Q: Is Natural Vitality Calm the same as magnesium glycinate?
No. Natural Vitality Calm uses magnesium citrate, not glycinate. Citrate is well-absorbed but can cause loose stools at higher doses — glycinate does not. Citrate also does not contain glycine, so it does not provide the same calming amino acid benefit. The main advantage of Natural Vitality Calm is its format — the powder drink ritual can be a helpful behavioral cue for winding down.
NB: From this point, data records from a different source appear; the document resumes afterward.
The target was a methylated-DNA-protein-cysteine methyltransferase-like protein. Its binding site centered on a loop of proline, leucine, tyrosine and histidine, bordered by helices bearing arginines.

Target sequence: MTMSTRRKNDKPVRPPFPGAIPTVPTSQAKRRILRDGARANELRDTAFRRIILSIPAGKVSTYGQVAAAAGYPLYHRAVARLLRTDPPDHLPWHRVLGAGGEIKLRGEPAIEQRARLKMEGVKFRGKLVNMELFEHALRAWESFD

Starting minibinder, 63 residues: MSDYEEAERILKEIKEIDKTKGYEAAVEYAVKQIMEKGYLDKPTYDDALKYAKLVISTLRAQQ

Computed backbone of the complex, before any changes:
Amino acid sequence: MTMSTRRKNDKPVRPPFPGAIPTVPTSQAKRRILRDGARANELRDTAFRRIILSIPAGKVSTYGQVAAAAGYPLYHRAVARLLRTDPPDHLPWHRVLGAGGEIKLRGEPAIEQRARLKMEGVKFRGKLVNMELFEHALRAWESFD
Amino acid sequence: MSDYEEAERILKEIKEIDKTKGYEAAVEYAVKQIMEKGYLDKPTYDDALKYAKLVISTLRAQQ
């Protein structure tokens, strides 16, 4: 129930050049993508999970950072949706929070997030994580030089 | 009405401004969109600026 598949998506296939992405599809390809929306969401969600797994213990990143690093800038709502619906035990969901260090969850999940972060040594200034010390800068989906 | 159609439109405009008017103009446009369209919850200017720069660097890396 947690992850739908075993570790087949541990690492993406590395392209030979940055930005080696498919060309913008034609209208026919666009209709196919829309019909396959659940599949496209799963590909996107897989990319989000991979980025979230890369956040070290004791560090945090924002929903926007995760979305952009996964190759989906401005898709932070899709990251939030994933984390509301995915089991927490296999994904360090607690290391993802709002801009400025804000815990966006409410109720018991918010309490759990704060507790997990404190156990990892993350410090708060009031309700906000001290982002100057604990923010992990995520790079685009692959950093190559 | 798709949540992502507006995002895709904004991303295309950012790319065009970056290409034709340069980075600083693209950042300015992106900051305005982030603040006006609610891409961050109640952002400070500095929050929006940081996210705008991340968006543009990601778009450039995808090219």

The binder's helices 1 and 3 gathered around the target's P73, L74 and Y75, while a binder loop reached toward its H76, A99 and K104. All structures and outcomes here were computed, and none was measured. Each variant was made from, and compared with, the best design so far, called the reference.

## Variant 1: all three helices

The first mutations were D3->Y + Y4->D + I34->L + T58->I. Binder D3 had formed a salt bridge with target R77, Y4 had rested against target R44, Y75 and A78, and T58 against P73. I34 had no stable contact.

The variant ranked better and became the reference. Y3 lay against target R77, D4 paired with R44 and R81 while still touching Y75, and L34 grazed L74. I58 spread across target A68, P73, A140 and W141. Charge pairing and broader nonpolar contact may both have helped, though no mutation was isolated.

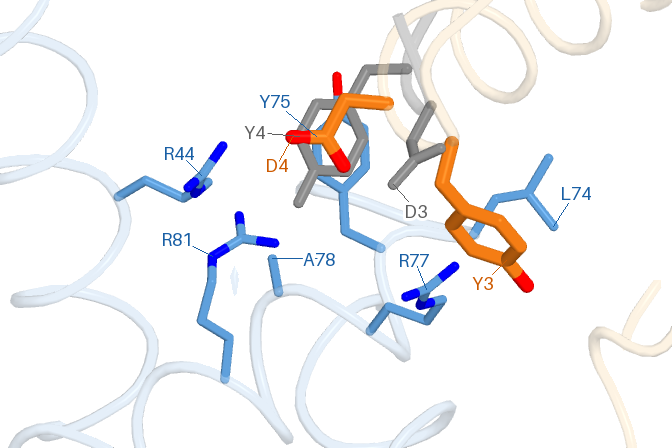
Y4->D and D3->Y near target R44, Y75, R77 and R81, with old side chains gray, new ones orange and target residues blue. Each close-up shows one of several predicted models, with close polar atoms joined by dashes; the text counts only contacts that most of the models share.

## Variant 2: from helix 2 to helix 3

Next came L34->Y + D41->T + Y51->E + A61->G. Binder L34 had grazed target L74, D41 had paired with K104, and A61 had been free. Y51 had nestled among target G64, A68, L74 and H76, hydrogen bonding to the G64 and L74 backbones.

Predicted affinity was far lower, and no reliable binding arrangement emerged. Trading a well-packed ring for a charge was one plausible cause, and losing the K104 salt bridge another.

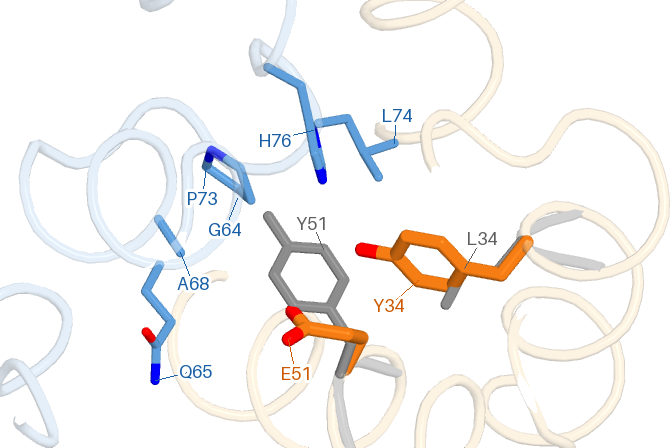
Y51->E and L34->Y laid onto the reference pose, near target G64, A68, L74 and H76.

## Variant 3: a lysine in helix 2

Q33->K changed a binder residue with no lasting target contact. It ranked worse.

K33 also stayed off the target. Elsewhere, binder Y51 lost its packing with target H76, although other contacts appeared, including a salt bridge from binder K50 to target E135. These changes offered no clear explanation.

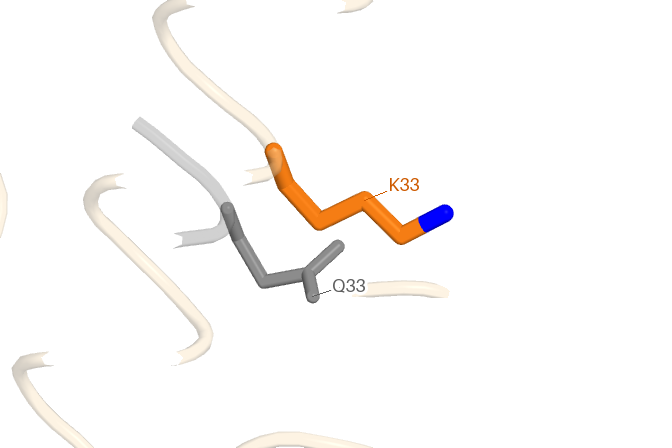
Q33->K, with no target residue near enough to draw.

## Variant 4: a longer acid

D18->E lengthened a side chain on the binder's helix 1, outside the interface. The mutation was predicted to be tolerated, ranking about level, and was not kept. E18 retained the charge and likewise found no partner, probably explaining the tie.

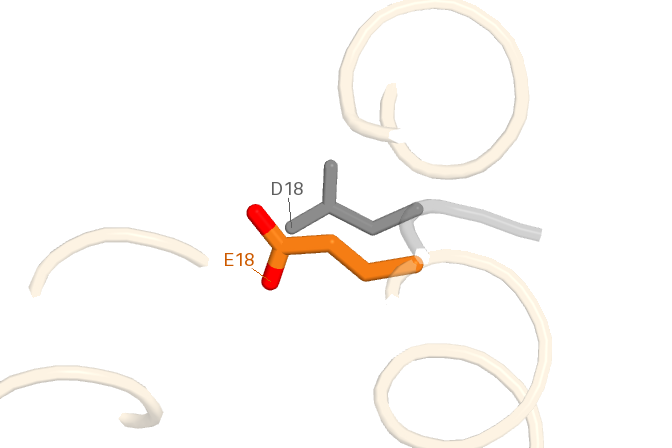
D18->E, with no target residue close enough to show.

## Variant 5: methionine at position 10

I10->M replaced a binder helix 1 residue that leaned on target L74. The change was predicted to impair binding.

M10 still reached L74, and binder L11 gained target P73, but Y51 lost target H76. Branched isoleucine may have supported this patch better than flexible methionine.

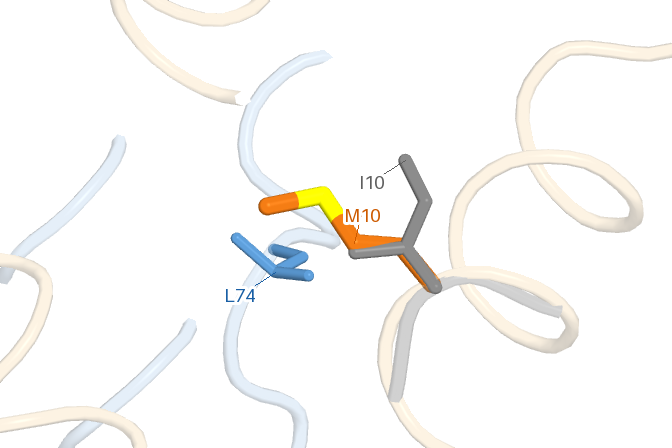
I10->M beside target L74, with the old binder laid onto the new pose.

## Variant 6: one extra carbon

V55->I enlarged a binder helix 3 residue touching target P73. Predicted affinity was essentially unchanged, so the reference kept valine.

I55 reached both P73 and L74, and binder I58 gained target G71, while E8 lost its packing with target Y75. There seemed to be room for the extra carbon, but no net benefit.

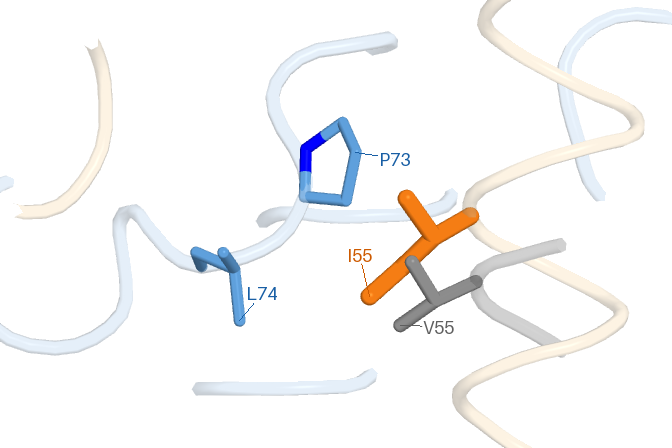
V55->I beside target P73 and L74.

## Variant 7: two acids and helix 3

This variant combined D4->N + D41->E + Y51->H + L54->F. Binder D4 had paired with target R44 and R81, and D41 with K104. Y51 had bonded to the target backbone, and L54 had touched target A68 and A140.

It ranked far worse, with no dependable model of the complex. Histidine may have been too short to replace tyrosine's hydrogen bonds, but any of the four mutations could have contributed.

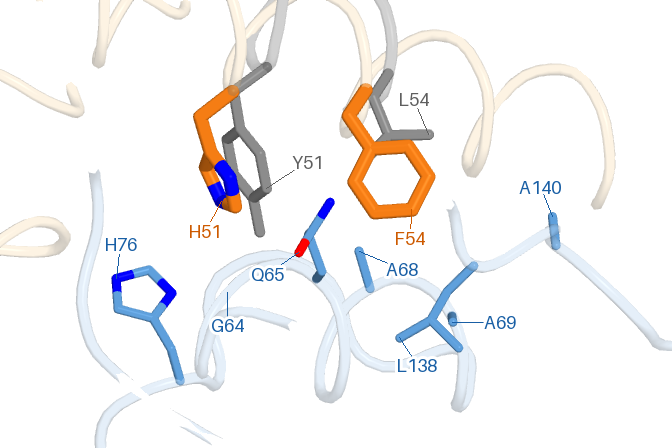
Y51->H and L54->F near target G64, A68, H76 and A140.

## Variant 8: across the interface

For pure sleep support efficacy, glycinate or L-threonate are the stronger choices.
Sources & Citations
| # | Source | Type | URL |
| 1 | Schuster et al. — Magnesium Bisglycinate Supplementation and Sleep Quality: RCT, Nature and Science of Sleep, PMC 2025 | Peer-Reviewed / RCT | pmc.ncbi.nlm.nih.gov/articles/PMC12412596/ |
| 2 | Hausenblas et al. — Magnesium L-Threonate Improves Sleep Quality and Daytime Functioning: RCT, Sleep Medicine X 2024 | Peer-Reviewed / RCT | pubmed.ncbi.nlm.nih.gov/39252819/ |
| 3 | Abbasi et al. — Magnesium Supplementation on Primary Insomnia in Elderly, Journal of Research in Medical Sciences 2012 | Peer-Reviewed / RCT | pmc.ncbi.nlm.nih.gov/articles/PMC3703169/ |
| 4 | Arab et al. — Role of Magnesium in Sleep Health: Systematic Review, Biological Trace Element Research 2023 | Peer-Reviewed / Systematic Review | pubmed.ncbi.nlm.nih.gov/35184264/ |
| 5 | NIH Office of Dietary Supplements — Magnesium Fact Sheet for Health Professionals, Updated January 2026 | Government / Tier 1 | ods.od.nih.gov/factsheets/Magnesium-HealthProfessional/ |
| 6 | Zhang et al. — Association of Magnesium Intake with Sleep Duration and Quality: CARDIA Study, Sleep 2022 | Peer-Reviewed / Observational | pubmed.ncbi.nlm.nih.gov/34883514/ |
| 7 | Miner & Kryger — Sleep in the Aging Population, Sleep Medicine Clinics 2017 | Peer-Reviewed / Review | pmc.ncbi.nlm.nih.gov/articles/PMC5300306/ |
| 8 | Sports Research Magtein Launches at Costco, PR Newswire January 2025 | Retail Reference | prnewswire.com/news-releases/sports-research-magtein-magnesium-l-threonate-launches-at-costco |
* These statements have not been evaluated by the Food and Drug Administration. These products are not intended to diagnose, treat, cure, or prevent any disease. Always consult your physician before starting any new supplement, especially if you have kidney disease or take prescription medications.